* What is needed *
Look through the listing below for the line containing "Client: What about L106F in CDR3?". Copy it and each line after it up to and including the line containing "Client: And F28N alone?", exactly, leaving out pictures.
::: Excerpted data :::
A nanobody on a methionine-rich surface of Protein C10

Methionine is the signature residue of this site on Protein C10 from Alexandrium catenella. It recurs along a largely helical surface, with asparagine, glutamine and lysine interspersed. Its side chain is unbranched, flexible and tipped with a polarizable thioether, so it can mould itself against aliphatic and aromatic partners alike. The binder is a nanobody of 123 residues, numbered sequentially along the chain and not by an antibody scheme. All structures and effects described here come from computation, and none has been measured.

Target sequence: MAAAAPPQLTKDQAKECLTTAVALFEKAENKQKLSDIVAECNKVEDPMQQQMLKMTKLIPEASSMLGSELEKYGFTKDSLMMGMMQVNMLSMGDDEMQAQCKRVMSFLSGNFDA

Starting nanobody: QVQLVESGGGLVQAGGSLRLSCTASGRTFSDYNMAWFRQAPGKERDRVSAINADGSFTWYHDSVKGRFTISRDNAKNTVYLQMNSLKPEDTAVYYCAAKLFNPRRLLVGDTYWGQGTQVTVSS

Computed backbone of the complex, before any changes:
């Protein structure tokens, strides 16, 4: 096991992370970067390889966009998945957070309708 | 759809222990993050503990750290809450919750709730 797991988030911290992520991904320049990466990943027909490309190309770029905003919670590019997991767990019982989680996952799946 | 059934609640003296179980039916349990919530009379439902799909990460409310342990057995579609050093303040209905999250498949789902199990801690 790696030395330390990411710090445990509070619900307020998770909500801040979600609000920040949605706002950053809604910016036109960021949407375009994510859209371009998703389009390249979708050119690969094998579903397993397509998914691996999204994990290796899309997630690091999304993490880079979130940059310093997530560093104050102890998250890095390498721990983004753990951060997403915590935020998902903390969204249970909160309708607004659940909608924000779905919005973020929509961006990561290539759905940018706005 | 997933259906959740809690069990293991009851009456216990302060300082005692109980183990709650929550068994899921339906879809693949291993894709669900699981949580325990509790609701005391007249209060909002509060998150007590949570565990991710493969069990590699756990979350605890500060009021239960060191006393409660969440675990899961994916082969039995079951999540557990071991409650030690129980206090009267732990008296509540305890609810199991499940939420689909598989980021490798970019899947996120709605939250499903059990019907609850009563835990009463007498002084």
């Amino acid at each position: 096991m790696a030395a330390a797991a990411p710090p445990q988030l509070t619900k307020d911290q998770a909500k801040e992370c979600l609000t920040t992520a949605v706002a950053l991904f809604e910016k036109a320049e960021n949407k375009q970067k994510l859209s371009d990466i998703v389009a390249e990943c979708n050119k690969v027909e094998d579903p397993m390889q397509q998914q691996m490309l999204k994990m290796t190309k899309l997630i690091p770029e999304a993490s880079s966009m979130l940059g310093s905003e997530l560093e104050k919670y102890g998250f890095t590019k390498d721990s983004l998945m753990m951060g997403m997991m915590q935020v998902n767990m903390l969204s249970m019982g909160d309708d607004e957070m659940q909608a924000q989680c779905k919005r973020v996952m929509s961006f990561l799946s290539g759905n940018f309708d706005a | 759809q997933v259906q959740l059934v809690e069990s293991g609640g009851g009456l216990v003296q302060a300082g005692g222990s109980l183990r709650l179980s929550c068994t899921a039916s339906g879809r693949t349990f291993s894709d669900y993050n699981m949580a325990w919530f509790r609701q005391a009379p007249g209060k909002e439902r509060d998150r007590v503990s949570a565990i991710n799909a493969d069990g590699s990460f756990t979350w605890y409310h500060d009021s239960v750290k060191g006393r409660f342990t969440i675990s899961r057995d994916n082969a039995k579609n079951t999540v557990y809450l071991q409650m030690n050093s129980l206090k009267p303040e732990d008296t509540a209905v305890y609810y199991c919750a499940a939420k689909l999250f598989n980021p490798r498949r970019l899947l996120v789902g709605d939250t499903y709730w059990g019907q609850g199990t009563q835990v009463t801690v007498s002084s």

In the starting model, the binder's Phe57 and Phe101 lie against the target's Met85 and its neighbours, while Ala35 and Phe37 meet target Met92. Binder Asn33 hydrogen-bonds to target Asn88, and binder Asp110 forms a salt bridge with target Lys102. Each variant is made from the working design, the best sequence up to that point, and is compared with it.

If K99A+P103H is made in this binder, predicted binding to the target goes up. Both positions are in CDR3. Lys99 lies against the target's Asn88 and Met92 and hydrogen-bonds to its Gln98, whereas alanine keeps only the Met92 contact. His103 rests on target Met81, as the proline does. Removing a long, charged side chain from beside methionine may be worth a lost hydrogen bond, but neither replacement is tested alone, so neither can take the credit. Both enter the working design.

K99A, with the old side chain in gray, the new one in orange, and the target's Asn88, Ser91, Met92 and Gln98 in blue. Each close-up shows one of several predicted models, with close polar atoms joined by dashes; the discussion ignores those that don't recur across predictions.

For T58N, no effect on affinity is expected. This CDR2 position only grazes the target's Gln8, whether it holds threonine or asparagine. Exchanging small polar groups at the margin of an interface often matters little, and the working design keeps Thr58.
:::
::: Excerpted data :::
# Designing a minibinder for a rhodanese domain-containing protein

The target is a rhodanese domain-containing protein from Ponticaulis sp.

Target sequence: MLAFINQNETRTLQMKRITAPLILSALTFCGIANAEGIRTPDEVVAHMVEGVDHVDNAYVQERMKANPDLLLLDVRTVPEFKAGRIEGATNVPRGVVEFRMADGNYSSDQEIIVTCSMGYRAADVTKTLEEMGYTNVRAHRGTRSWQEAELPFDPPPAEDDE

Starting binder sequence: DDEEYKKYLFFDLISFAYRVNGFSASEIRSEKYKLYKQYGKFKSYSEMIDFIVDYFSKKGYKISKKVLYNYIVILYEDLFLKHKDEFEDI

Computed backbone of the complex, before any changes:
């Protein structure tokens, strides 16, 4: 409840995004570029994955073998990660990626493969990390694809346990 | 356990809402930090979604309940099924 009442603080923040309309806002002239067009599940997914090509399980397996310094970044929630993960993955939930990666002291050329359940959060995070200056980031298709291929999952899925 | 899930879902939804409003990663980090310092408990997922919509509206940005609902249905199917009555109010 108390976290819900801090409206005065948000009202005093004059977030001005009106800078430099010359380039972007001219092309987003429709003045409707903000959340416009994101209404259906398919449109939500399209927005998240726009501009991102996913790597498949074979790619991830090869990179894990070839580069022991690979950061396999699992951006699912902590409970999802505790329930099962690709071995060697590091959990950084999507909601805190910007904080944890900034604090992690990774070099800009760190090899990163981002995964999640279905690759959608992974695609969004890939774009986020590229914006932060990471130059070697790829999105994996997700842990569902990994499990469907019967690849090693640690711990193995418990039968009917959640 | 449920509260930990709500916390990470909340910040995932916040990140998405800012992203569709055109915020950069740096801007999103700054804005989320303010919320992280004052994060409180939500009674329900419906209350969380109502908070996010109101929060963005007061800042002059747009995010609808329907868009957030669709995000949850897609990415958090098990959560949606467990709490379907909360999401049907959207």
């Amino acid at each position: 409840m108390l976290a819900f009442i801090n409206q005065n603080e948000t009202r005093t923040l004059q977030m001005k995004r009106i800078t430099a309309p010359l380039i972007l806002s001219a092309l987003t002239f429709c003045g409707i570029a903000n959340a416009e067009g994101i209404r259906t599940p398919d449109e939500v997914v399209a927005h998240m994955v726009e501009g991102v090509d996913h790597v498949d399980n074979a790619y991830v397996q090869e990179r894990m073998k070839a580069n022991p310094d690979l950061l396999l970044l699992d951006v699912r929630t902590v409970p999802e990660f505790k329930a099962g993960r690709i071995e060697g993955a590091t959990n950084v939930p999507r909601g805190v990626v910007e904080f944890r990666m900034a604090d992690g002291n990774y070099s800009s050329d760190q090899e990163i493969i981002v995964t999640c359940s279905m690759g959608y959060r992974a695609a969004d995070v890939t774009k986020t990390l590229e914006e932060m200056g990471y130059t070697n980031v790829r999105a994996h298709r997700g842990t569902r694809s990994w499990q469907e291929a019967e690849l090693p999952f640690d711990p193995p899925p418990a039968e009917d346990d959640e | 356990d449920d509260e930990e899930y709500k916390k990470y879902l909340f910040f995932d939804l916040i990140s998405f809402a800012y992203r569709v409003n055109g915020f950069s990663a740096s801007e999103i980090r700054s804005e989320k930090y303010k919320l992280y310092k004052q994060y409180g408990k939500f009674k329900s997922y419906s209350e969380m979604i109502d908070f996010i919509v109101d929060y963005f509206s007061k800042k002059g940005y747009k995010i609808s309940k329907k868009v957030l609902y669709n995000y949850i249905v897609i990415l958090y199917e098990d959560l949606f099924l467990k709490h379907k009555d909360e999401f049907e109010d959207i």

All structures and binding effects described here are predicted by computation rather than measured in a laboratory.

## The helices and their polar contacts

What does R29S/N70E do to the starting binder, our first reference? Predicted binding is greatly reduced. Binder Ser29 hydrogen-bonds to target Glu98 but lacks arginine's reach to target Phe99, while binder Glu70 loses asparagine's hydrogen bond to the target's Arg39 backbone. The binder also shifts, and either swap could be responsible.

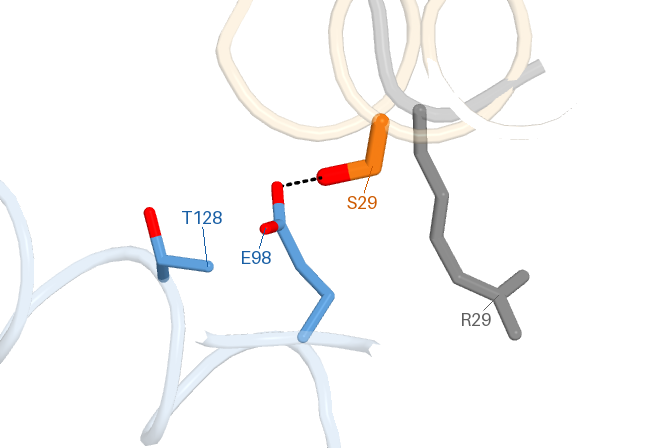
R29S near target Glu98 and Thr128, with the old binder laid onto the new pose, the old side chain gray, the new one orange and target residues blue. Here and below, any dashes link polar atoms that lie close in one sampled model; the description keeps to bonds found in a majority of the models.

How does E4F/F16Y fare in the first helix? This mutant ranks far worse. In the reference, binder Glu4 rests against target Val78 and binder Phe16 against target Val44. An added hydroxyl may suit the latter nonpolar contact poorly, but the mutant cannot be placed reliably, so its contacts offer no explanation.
:::
::: Excerpted data :::
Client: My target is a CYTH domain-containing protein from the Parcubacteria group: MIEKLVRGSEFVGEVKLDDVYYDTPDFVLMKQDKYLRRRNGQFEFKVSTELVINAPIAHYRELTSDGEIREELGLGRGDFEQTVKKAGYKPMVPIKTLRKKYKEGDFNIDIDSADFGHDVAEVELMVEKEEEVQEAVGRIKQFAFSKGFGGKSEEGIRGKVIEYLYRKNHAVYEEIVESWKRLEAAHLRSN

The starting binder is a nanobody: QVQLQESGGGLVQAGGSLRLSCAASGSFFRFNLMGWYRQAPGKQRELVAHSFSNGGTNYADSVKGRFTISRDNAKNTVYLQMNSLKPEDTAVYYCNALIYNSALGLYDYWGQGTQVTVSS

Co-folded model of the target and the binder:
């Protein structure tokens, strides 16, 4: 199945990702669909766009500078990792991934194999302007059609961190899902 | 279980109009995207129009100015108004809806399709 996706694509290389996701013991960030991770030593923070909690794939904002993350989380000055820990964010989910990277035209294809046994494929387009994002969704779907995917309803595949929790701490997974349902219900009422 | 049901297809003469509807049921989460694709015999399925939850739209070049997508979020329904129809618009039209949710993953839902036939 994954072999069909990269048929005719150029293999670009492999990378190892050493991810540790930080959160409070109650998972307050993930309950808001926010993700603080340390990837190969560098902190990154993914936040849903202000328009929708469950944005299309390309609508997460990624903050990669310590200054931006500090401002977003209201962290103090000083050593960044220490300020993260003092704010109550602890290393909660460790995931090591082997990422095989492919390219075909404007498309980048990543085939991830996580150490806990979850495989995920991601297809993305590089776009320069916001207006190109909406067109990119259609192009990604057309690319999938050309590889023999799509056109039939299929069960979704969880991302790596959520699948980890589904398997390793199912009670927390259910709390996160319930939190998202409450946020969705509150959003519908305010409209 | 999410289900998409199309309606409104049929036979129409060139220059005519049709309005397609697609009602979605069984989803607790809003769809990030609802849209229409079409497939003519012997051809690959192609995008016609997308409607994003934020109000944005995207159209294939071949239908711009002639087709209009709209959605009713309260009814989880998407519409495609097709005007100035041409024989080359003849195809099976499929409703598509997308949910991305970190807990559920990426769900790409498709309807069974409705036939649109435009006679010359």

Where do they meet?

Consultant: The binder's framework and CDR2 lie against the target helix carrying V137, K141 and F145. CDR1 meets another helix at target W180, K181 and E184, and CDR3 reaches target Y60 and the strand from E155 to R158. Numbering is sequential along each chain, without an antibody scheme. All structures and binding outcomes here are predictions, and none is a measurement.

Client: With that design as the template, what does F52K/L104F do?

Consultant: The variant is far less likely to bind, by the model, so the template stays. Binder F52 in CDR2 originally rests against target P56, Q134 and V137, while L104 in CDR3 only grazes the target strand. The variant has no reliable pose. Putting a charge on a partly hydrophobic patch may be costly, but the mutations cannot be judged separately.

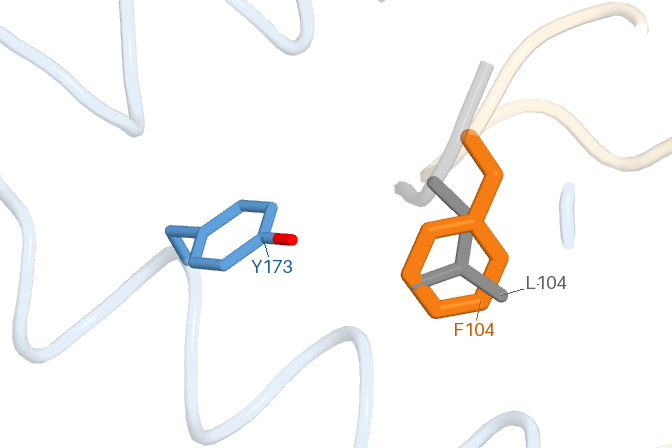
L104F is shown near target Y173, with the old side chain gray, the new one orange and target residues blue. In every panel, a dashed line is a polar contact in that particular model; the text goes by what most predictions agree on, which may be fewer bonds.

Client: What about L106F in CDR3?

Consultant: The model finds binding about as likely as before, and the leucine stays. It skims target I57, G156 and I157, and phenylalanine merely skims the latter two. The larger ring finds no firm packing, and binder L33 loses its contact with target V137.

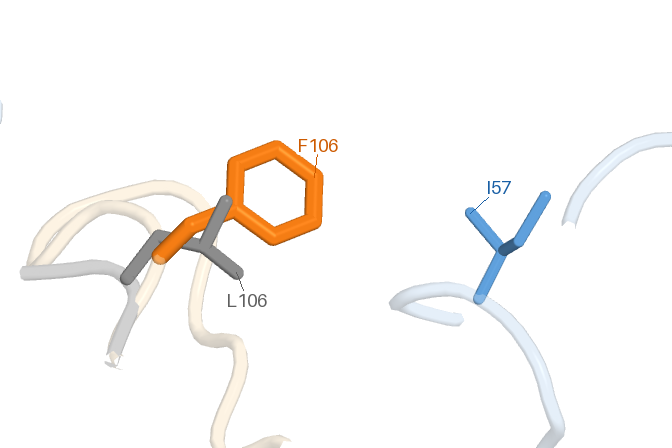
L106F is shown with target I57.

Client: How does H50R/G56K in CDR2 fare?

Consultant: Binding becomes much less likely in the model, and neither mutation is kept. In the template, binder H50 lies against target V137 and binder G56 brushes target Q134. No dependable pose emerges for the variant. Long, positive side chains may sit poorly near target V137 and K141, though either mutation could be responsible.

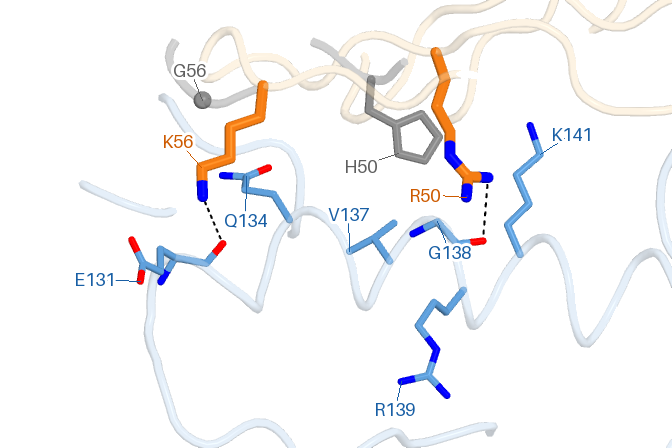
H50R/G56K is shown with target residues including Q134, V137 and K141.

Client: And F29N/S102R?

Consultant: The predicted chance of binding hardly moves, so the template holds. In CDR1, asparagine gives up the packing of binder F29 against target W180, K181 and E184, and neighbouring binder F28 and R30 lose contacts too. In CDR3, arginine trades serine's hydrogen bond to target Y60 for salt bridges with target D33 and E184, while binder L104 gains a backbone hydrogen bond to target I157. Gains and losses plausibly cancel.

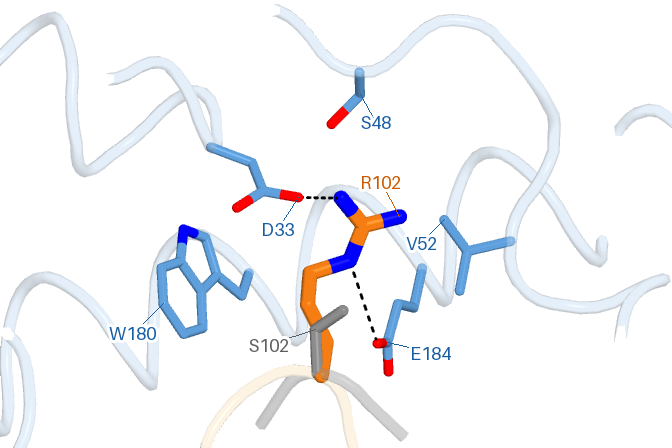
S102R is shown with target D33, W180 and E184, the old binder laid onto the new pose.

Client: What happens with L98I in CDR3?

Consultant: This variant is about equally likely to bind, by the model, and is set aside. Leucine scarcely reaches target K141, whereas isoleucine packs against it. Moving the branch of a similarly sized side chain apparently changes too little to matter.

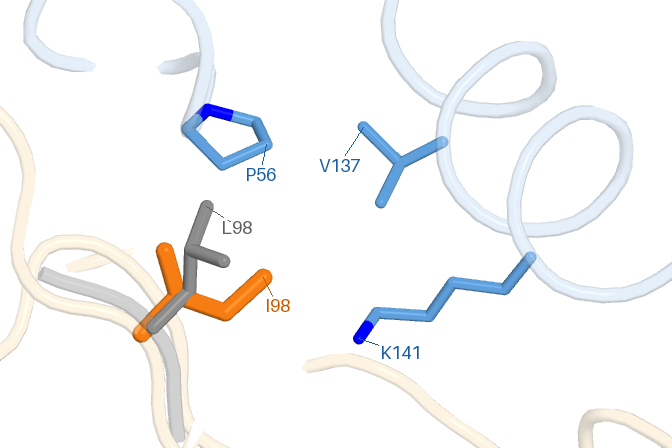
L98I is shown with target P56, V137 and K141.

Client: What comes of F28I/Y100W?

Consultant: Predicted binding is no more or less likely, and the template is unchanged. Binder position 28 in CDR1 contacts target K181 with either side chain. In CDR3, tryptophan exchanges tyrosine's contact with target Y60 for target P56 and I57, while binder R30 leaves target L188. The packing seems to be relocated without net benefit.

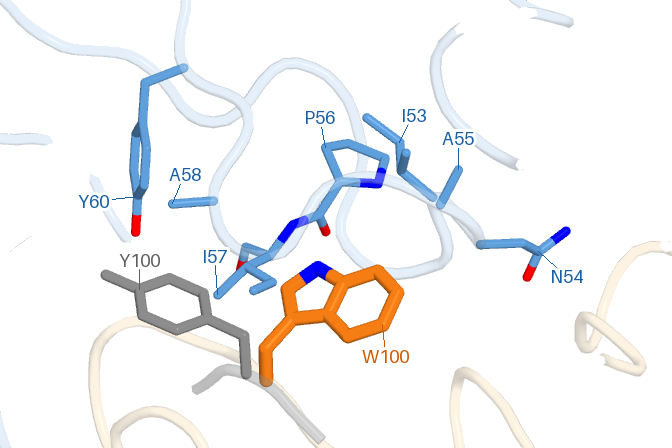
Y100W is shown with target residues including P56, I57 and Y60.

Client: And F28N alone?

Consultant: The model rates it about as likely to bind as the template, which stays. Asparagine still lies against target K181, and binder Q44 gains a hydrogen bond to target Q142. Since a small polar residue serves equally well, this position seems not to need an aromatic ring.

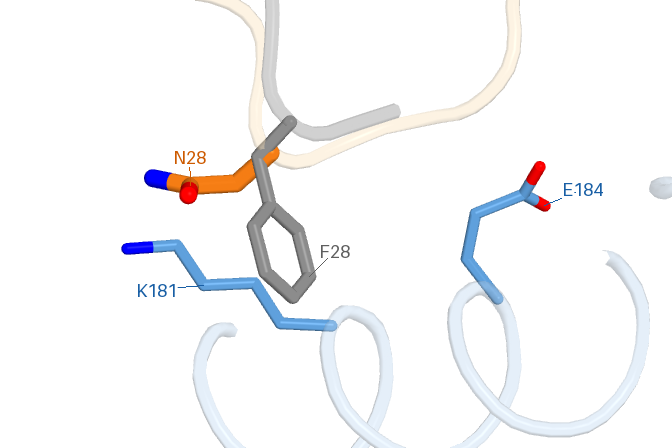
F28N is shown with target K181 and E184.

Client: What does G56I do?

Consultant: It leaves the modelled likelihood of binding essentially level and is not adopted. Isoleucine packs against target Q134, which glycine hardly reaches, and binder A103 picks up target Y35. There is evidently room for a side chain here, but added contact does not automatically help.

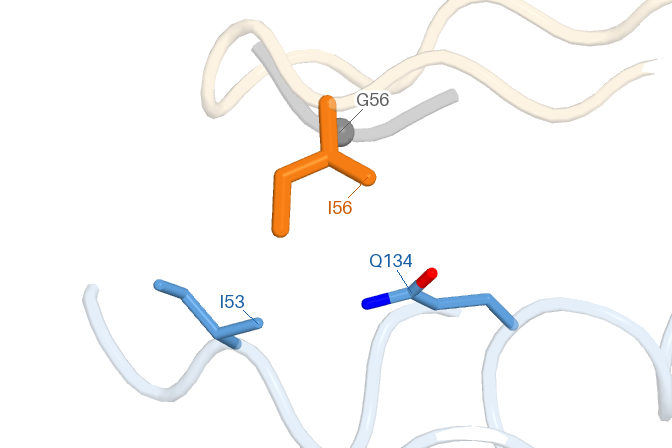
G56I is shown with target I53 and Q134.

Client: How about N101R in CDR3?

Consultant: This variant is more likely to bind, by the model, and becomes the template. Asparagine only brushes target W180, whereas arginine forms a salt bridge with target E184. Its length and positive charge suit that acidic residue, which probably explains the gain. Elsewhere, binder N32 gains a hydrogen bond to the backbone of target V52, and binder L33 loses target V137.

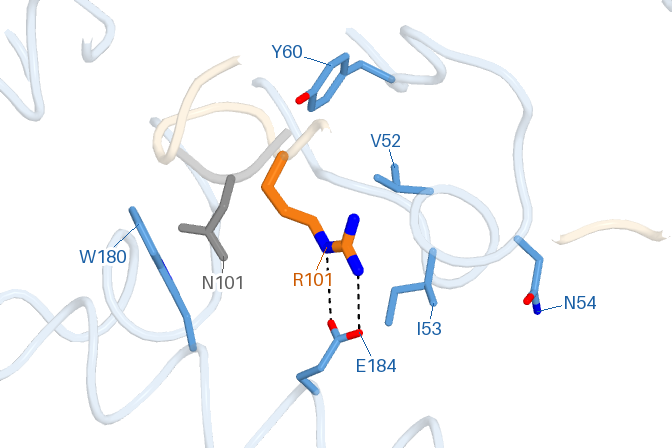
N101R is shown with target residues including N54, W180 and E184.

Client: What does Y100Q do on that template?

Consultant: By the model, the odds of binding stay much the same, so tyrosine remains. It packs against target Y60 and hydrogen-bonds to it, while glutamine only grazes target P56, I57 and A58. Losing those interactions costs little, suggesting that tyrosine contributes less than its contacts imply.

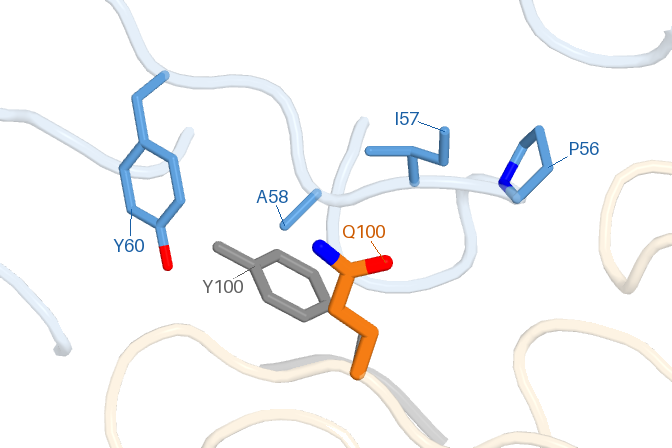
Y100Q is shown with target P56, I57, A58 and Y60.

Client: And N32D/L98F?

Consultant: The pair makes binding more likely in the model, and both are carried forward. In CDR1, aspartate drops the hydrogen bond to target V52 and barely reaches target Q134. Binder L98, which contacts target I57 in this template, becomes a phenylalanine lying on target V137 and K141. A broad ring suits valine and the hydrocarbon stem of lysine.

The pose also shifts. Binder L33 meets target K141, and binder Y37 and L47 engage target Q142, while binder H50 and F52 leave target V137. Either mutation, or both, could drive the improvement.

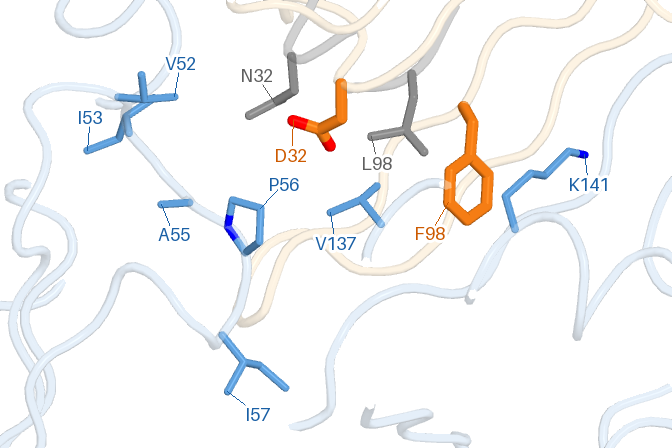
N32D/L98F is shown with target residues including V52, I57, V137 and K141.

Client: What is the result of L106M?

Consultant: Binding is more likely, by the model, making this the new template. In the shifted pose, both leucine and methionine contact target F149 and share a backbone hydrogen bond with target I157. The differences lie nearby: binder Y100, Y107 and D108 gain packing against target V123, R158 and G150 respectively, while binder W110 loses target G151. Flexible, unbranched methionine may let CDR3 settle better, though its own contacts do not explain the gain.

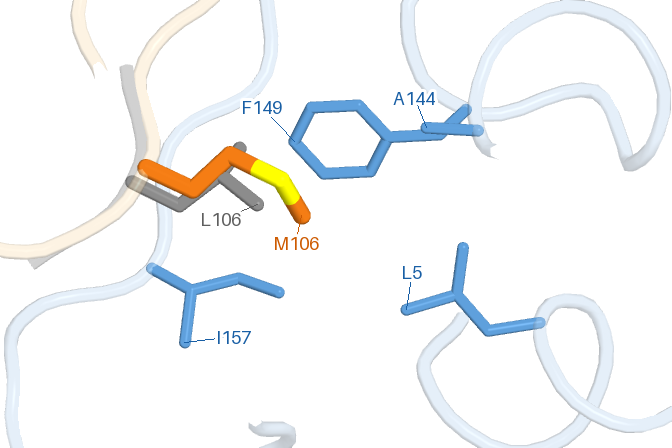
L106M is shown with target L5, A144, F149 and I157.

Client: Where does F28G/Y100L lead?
:::
* Exercise response *
Client: What about L106F in CDR3?

Consultant: The model finds binding about as likely as before, and the leucine stays. It skims target I57, G156 and I157, and phenylalanine merely skims the latter two. The larger ring finds no firm packing, and binder L33 loses its contact with target V137.

L106F is shown with target I57.

Client: How does H50R/G56K in CDR2 fare?

Consultant: Binding becomes much less likely in the model, and neither mutation is kept. In the template, binder H50 lies against target V137 and binder G56 brushes target Q134. No dependable pose emerges for the variant. Long, positive side chains may sit poorly near target V137 and K141, though either mutation could be responsible.

H50R/G56K is shown with target residues including Q134, V137 and K141.

Client: And F29N/S102R?

Consultant: The predicted chance of binding hardly moves, so the template holds. In CDR1, asparagine gives up the packing of binder F29 against target W180, K181 and E184, and neighbouring binder F28 and R30 lose contacts too. In CDR3, arginine trades serine's hydrogen bond to target Y60 for salt bridges with target D33 and E184, while binder L104 gains a backbone hydrogen bond to target I157. Gains and losses plausibly cancel.

S102R is shown with target D33, W180 and E184, the old binder laid onto the new pose.

Client: What happens with L98I in CDR3?

Consultant: This variant is about equally likely to bind, by the model, and is set aside. Leucine scarcely reaches target K141, whereas isoleucine packs against it. Moving the branch of a similarly sized side chain apparently changes too little to matter.

L98I is shown with target P56, V137 and K141.

Client: What comes of F28I/Y100W?

Consultant: Predicted binding is no more or less likely, and the template is unchanged. Binder position 28 in CDR1 contacts target K181 with either side chain. In CDR3, tryptophan exchanges tyrosine's contact with target Y60 for target P56 and I57, while binder R30 leaves target L188. The packing seems to be relocated without net benefit.

Y100W is shown with target residues including P56, I57 and Y60.

Client: And F28N alone?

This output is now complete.